### Prompt
There is one span to output from the data below: the lines starting at the line with "The target was" and ending at the line with "Co-folded model of". Output it exactly, ends included, nothing more.

Entries taken from a collection:
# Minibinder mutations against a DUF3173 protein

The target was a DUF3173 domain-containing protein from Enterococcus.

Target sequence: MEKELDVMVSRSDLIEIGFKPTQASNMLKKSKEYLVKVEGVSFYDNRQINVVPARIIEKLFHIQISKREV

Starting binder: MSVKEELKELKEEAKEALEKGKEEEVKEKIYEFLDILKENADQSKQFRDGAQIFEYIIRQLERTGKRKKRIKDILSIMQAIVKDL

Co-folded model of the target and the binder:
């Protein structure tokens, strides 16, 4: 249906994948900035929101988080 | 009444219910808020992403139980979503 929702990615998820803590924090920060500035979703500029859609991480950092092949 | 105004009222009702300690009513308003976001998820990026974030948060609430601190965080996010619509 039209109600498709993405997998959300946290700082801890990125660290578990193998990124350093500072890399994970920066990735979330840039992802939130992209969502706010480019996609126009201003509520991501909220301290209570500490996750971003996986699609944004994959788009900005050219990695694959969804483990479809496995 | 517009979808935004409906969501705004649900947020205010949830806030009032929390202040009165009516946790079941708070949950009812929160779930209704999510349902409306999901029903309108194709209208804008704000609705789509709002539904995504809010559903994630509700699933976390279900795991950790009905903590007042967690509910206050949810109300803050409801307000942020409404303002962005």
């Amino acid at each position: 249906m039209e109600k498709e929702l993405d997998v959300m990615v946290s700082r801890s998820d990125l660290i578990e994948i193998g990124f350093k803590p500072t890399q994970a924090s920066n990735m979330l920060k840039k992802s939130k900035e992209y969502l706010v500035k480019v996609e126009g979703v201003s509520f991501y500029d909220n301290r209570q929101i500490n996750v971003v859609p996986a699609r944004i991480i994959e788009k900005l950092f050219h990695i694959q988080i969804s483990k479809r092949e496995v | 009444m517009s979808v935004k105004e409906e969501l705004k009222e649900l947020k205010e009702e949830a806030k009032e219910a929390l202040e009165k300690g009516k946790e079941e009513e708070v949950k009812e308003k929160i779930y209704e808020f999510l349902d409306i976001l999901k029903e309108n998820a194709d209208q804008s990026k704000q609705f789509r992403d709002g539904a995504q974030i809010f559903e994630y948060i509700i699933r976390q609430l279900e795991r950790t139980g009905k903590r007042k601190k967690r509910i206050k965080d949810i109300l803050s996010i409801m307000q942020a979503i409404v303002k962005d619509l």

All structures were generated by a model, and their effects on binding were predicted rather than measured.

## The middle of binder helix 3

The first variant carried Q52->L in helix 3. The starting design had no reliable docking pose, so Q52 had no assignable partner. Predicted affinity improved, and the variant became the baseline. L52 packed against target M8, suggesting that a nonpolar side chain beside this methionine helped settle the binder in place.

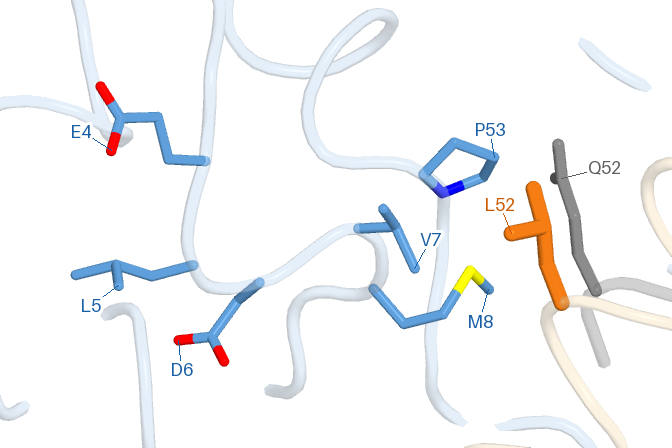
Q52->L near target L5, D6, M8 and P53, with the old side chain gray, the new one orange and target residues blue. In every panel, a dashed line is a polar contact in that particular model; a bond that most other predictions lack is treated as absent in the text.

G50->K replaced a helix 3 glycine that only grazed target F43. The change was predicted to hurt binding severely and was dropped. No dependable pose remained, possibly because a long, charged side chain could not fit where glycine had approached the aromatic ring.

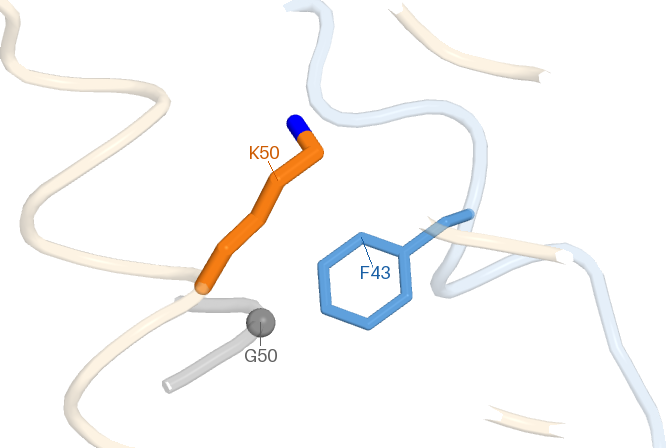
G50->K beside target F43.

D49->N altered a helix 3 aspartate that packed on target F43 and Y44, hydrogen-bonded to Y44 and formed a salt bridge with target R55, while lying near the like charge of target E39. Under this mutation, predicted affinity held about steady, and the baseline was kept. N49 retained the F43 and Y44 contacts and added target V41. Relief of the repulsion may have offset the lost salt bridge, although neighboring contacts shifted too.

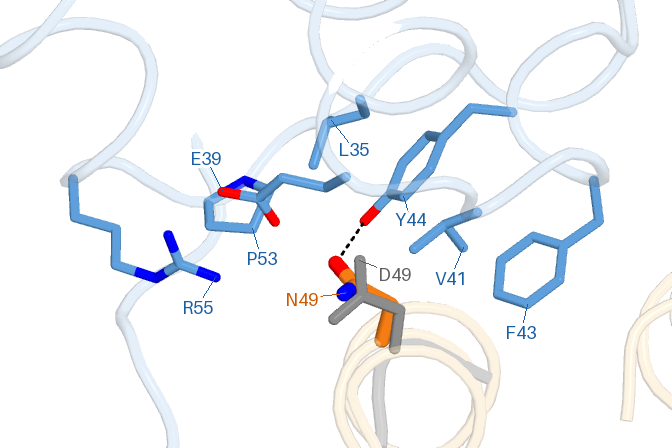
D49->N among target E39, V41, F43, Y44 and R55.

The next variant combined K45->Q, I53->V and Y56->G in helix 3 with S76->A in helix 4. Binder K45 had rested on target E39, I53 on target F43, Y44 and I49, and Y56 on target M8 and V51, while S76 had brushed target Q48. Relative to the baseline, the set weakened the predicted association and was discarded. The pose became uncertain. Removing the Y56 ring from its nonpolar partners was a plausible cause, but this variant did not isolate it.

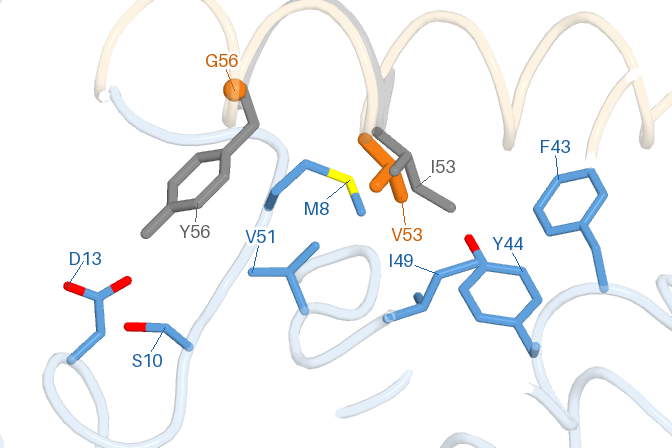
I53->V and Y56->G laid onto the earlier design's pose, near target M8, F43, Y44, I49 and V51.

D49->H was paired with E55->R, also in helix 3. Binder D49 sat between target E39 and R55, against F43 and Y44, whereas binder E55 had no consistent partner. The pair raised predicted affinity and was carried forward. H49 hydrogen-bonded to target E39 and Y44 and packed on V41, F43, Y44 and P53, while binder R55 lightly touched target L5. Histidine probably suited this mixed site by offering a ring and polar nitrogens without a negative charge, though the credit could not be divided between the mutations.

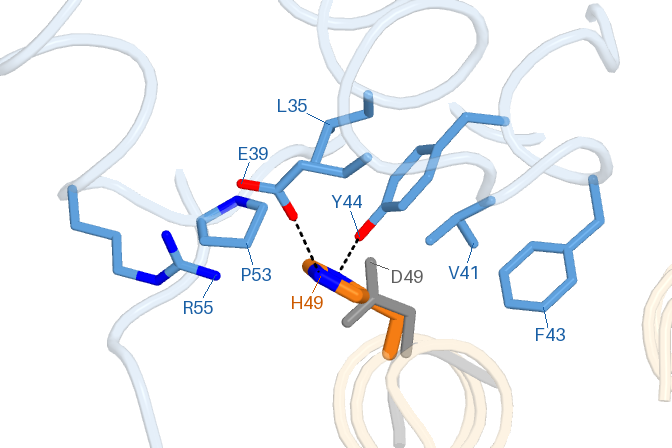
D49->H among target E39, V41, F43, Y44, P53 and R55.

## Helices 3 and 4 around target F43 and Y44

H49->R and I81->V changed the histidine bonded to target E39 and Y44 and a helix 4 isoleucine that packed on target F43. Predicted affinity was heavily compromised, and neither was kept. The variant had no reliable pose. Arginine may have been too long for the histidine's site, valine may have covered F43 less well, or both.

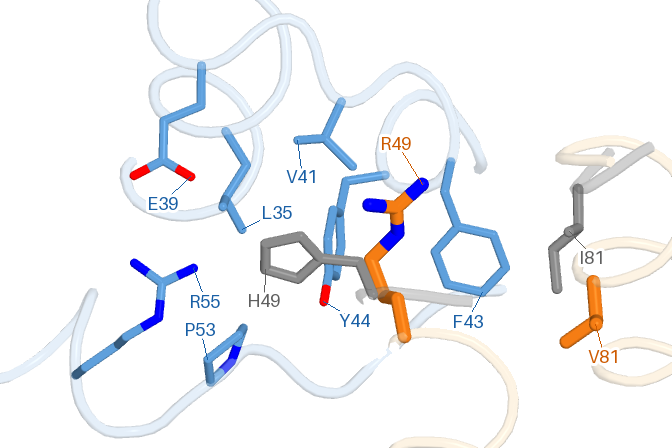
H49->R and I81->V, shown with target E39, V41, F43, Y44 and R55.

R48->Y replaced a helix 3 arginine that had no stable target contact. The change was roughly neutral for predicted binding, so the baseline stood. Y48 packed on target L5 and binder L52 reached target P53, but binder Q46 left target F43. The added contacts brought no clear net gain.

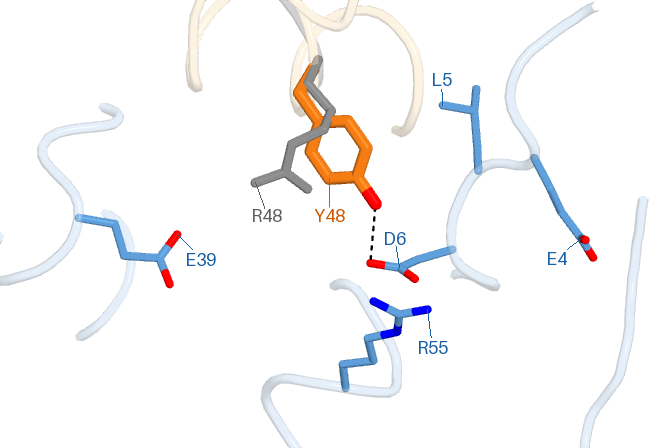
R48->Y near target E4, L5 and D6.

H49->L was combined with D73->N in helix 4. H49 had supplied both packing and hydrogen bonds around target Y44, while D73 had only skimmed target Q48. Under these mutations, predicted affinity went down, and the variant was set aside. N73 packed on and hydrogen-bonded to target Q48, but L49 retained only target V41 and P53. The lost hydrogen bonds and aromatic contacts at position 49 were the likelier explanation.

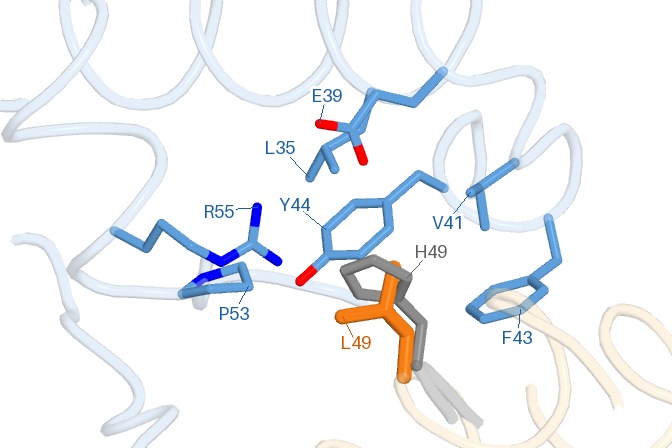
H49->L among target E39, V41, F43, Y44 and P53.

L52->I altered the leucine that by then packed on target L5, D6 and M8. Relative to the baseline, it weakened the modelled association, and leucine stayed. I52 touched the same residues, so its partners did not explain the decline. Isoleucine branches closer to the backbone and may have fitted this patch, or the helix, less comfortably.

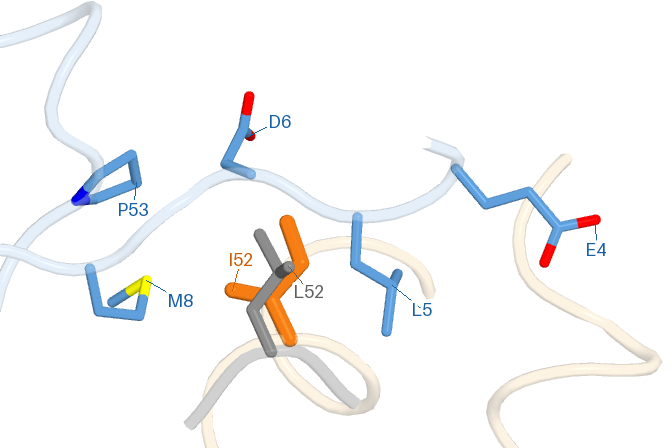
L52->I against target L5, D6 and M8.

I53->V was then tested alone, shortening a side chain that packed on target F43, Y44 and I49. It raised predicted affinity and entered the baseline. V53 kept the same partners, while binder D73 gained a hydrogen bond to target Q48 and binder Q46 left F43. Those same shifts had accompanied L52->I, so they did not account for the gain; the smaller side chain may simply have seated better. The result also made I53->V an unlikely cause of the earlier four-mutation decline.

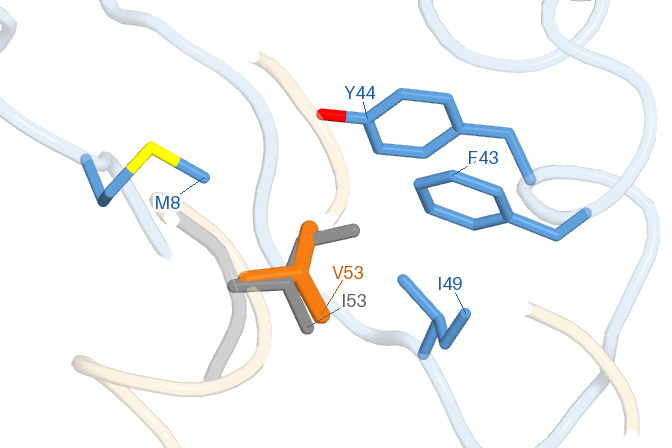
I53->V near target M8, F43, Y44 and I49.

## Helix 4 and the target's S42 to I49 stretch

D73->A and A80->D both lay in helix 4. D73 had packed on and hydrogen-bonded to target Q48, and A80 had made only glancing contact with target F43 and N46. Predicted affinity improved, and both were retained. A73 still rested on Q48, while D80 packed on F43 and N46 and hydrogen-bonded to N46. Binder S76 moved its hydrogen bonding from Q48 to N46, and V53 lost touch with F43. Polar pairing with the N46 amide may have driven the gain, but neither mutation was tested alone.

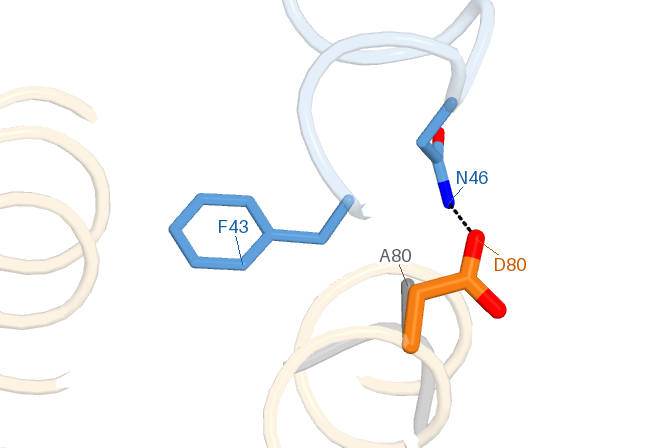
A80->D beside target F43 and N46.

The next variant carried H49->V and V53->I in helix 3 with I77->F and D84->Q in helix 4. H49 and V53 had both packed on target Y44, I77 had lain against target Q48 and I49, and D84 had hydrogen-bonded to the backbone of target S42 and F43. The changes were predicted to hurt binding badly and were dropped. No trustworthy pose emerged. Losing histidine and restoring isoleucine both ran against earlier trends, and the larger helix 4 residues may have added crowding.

### Solution to this task
The target was a DUF3173 domain-containing protein from Enterococcus.

Target sequence: MEKELDVMVSRSDLIEIGFKPTQASNMLKKSKEYLVKVEGVSFYDNRQINVVPARIIEKLFHIQISKREV

Starting binder: MSVKEELKELKEEAKEALEKGKEEEVKEKIYEFLDILKENADQSKQFRDGAQIFEYIIRQLERTGKRKKRIKDILSIMQAIVKDL

Co-folded model of the target and the binder:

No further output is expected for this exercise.